Records contained in a dataset:
----
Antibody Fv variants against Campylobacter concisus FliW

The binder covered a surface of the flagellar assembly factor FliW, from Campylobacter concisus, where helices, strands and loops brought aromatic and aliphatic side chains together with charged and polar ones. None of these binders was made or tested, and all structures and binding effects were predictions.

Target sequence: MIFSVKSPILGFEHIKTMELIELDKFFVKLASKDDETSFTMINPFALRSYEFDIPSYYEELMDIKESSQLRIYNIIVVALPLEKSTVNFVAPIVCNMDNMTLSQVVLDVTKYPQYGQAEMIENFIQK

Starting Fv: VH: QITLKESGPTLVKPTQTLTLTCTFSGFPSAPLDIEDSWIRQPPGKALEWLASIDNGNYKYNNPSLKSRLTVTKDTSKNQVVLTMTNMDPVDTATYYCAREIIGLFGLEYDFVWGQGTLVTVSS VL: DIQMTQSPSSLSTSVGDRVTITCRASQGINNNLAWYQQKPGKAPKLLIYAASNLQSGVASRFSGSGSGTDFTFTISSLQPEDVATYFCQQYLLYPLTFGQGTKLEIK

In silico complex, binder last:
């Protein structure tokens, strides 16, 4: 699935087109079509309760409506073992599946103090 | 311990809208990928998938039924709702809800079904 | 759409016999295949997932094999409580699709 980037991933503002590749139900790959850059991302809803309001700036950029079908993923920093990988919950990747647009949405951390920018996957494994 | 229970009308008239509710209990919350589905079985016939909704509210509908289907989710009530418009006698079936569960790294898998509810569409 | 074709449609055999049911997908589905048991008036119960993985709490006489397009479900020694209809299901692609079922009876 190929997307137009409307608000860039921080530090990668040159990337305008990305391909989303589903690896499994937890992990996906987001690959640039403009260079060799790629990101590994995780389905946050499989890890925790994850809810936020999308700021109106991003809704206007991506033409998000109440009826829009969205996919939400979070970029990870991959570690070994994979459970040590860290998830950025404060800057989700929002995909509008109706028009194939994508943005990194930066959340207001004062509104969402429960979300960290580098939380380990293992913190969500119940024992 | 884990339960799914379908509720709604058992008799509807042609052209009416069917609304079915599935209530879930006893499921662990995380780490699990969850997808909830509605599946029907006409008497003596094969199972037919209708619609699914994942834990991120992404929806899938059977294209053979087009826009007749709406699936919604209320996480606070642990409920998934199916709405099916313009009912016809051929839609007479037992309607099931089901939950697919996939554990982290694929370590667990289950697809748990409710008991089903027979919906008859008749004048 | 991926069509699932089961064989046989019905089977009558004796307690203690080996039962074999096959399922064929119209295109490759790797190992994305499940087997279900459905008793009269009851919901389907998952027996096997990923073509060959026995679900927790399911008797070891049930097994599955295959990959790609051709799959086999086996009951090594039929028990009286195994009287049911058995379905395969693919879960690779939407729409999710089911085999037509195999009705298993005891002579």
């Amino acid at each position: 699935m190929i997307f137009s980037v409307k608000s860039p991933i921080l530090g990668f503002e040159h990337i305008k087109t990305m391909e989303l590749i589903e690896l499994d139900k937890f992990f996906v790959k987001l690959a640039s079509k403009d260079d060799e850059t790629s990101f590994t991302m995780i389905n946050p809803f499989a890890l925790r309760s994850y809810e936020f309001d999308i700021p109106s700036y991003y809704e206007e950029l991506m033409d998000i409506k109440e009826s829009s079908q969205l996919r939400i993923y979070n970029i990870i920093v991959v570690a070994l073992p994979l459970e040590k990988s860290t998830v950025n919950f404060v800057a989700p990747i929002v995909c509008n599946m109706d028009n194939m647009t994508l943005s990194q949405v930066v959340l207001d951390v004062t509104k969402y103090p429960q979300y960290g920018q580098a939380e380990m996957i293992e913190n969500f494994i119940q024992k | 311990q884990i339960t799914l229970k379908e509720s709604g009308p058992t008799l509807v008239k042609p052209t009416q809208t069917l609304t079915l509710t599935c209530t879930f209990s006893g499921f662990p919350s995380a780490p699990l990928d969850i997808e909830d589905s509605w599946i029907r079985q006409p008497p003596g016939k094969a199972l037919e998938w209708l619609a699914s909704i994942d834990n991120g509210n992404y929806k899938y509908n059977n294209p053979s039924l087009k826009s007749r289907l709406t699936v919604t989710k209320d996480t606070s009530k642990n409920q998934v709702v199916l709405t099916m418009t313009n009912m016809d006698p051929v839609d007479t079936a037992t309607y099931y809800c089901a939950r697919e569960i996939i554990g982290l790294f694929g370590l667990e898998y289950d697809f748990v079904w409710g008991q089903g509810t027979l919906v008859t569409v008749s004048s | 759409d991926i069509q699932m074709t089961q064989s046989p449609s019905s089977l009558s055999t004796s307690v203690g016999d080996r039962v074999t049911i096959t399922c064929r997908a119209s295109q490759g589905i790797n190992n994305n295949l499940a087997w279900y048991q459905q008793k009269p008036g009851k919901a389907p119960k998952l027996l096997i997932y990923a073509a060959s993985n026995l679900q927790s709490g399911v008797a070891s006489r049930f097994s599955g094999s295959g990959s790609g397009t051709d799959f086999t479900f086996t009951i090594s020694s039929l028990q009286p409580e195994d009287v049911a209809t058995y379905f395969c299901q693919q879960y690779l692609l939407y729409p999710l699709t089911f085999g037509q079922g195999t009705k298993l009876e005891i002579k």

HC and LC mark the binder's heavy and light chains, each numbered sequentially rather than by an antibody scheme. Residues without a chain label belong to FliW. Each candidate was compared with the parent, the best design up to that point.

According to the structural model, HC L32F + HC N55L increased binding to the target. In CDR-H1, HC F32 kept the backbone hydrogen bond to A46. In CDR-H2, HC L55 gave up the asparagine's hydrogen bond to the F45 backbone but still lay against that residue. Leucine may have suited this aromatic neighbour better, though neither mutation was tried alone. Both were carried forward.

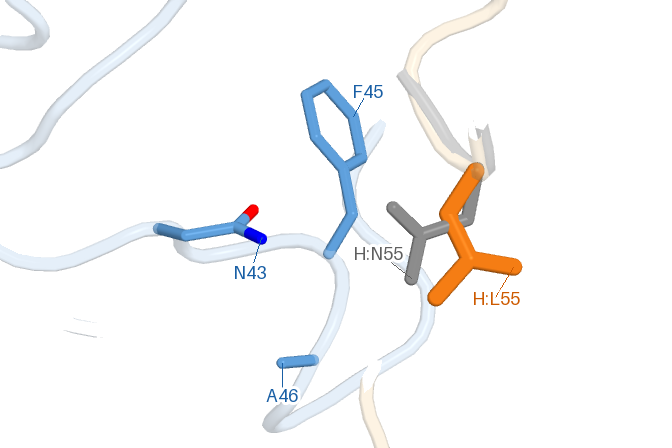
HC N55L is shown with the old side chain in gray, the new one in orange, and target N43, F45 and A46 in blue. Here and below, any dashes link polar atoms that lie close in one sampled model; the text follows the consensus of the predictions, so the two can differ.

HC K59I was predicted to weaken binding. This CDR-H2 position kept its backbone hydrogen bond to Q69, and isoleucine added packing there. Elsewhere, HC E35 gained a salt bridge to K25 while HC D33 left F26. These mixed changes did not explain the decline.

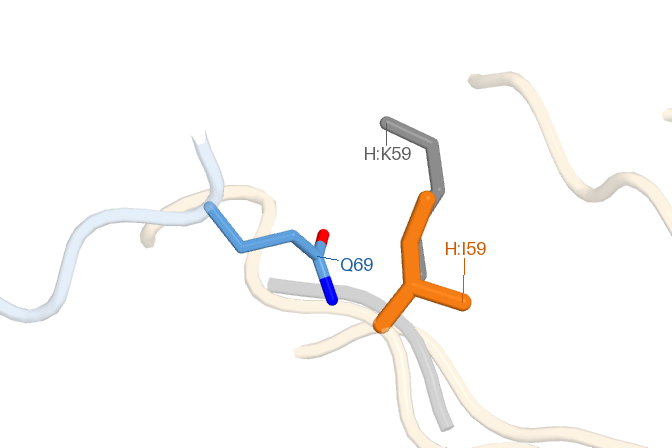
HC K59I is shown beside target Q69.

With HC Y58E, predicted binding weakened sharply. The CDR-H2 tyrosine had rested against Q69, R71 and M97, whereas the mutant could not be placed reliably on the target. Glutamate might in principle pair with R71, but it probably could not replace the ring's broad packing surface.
----
◆ Your goal ◆
What is needed is the data above, retyped exactly, with every picture left out.

◆ Written response ◆
Antibody Fv variants against Campylobacter concisus FliW

The binder covered a surface of the flagellar assembly factor FliW, from Campylobacter concisus, where helices, strands and loops brought aromatic and aliphatic side chains together with charged and polar ones. None of these binders was made or tested, and all structures and binding effects were predictions.

Target sequence: MIFSVKSPILGFEHIKTMELIELDKFFVKLASKDDETSFTMINPFALRSYEFDIPSYYEELMDIKESSQLRIYNIIVVALPLEKSTVNFVAPIVCNMDNMTLSQVVLDVTKYPQYGQAEMIENFIQK

Starting Fv: VH: QITLKESGPTLVKPTQTLTLTCTFSGFPSAPLDIEDSWIRQPPGKALEWLASIDNGNYKYNNPSLKSRLTVTKDTSKNQVVLTMTNMDPVDTATYYCAREIIGLFGLEYDFVWGQGTLVTVSS VL: DIQMTQSPSSLSTSVGDRVTITCRASQGINNNLAWYQQKPGKAPKLLIYAASNLQSGVASRFSGSGSGTDFTFTISSLQPEDVATYFCQQYLLYPLTFGQGTKLEIK

In silico complex, binder last:
């Protein structure tokens, strides 16, 4: 699935087109079509309760409506073992599946103090 | 311990809208990928998938039924709702809800079904 | 759409016999295949997932094999409580699709 980037991933503002590749139900790959850059991302809803309001700036950029079908993923920093990988919950990747647009949405951390920018996957494994 | 229970009308008239509710209990919350589905079985016939909704509210509908289907989710009530418009006698079936569960790294898998509810569409 | 074709449609055999049911997908589905048991008036119960993985709490006489397009479900020694209809299901692609079922009876 190929997307137009409307608000860039921080530090990668040159990337305008990305391909989303589903690896499994937890992990996906987001690959640039403009260079060799790629990101590994995780389905946050499989890890925790994850809810936020999308700021109106991003809704206007991506033409998000109440009826829009969205996919939400979070970029990870991959570690070994994979459970040590860290998830950025404060800057989700929002995909509008109706028009194939994508943005990194930066959340207001004062509104969402429960979300960290580098939380380990293992913190969500119940024992 | 884990339960799914379908509720709604058992008799509807042609052209009416069917609304079915599935209530879930006893499921662990995380780490699990969850997808909830509605599946029907006409008497003596094969199972037919209708619609699914994942834990991120992404929806899938059977294209053979087009826009007749709406699936919604209320996480606070642990409920998934199916709405099916313009009912016809051929839609007479037992309607099931089901939950697919996939554990982290694929370590667990289950697809748990409710008991089903027979919906008859008749004048 | 991926069509699932089961064989046989019905089977009558004796307690203690080996039962074999096959399922064929119209295109490759790797190992994305499940087997279900459905008793009269009851919901389907998952027996096997990923073509060959026995679900927790399911008797070891049930097994599955295959990959790609051709799959086999086996009951090594039929028990009286195994009287049911058995379905395969693919879960690779939407729409999710089911085999037509195999009705298993005891002579």
């Amino acid at each position: 699935m190929i997307f137009s980037v409307k608000s860039p991933i921080l530090g990668f503002e040159h990337i305008k087109t990305m391909e989303l590749i589903e690896l499994d139900k937890f992990f996906v790959k987001l690959a640039s079509k403009d260079d060799e850059t790629s990101f590994t991302m995780i389905n946050p809803f499989a890890l925790r309760s994850y809810e936020f309001d999308i700021p109106s700036y991003y809704e206007e950029l991506m033409d998000i409506k109440e009826s829009s079908q969205l996919r939400i993923y979070n970029i990870i920093v991959v570690a070994l073992p994979l459970e040590k990988s860290t998830v950025n919950f404060v800057a989700p990747i929002v995909c509008n599946m109706d028009n194939m647009t994508l943005s990194q949405v930066v959340l207001d951390v004062t509104k969402y103090p429960q979300y960290g920018q580098a939380e380990m996957i293992e913190n969500f494994i119940q024992k | 311990q884990i339960t799914l229970k379908e509720s709604g009308p058992t008799l509807v008239k042609p052209t009416q809208t069917l609304t079915l509710t599935c209530t879930f209990s006893g499921f662990p919350s995380a780490p699990l990928d969850i997808e909830d589905s509605w599946i029907r079985q006409p008497p003596g016939k094969a199972l037919e998938w209708l619609a699914s909704i994942d834990n991120g509210n992404y929806k899938y509908n059977n294209p053979s039924l087009k826009s007749r289907l709406t699936v919604t989710k209320d996480t606070s009530k642990n409920q998934v709702v199916l709405t099916m418009t313009n009912m016809d006698p051929v839609d007479t079936a037992t309607y099931y809800c089901a939950r697919e569960i996939i554990g982290l790294f694929g370590l667990e898998y289950d697809f748990v079904w409710g008991q089903g509810t027979l919906v008859t569409v008749s004048s | 759409d991926i069509q699932m074709t089961q064989s046989p449609s019905s089977l009558s055999t004796s307690v203690g016999d080996r039962v074999t049911i096959t399922c064929r997908a119209s295109q490759g589905i790797n190992n994305n295949l499940a087997w279900y048991q459905q008793k009269p008036g009851k919901a389907p119960k998952l027996l096997i997932y990923a073509a060959s993985n026995l679900q927790s709490g399911v008797a070891s006489r049930f097994s599955g094999s295959g990959s790609g397009t051709d799959f086999t479900f086996t009951i090594s020694s039929l028990q009286p409580e195994d009287v049911a209809t058995y379905f395969c299901q693919q879960y690779l692609l939407y729409p999710l699709t089911f085999g037509q079922g195999t009705k298993l009876e005891i002579k």

HC and LC mark the binder's heavy and light chains, each numbered sequentially rather than by an antibody scheme. Residues without a chain label belong to FliW. Each candidate was compared with the parent, the best design up to that point.

According to the structural model, HC L32F + HC N55L increased binding to the target. In CDR-H1, HC F32 kept the backbone hydrogen bond to A46. In CDR-H2, HC L55 gave up the asparagine's hydrogen bond to the F45 backbone but still lay against that residue. Leucine may have suited this aromatic neighbour better, though neither mutation was tried alone. Both were carried forward.

HC N55L is shown with the old side chain in gray, the new one in orange, and target N43, F45 and A46 in blue. Here and below, any dashes link polar atoms that lie close in one sampled model; the text follows the consensus of the predictions, so the two can differ.

HC K59I was predicted to weaken binding. This CDR-H2 position kept its backbone hydrogen bond to Q69, and isoleucine added packing there. Elsewhere, HC E35 gained a salt bridge to K25 while HC D33 left F26. These mixed changes did not explain the decline.

HC K59I is shown beside target Q69.

With HC Y58E, predicted binding weakened sharply. The CDR-H2 tyrosine had rested against Q69, R71 and M97, whereas the mutant could not be placed reliably on the target. Glutamate might in principle pair with R71, but it probably could not replace the ring's broad packing surface.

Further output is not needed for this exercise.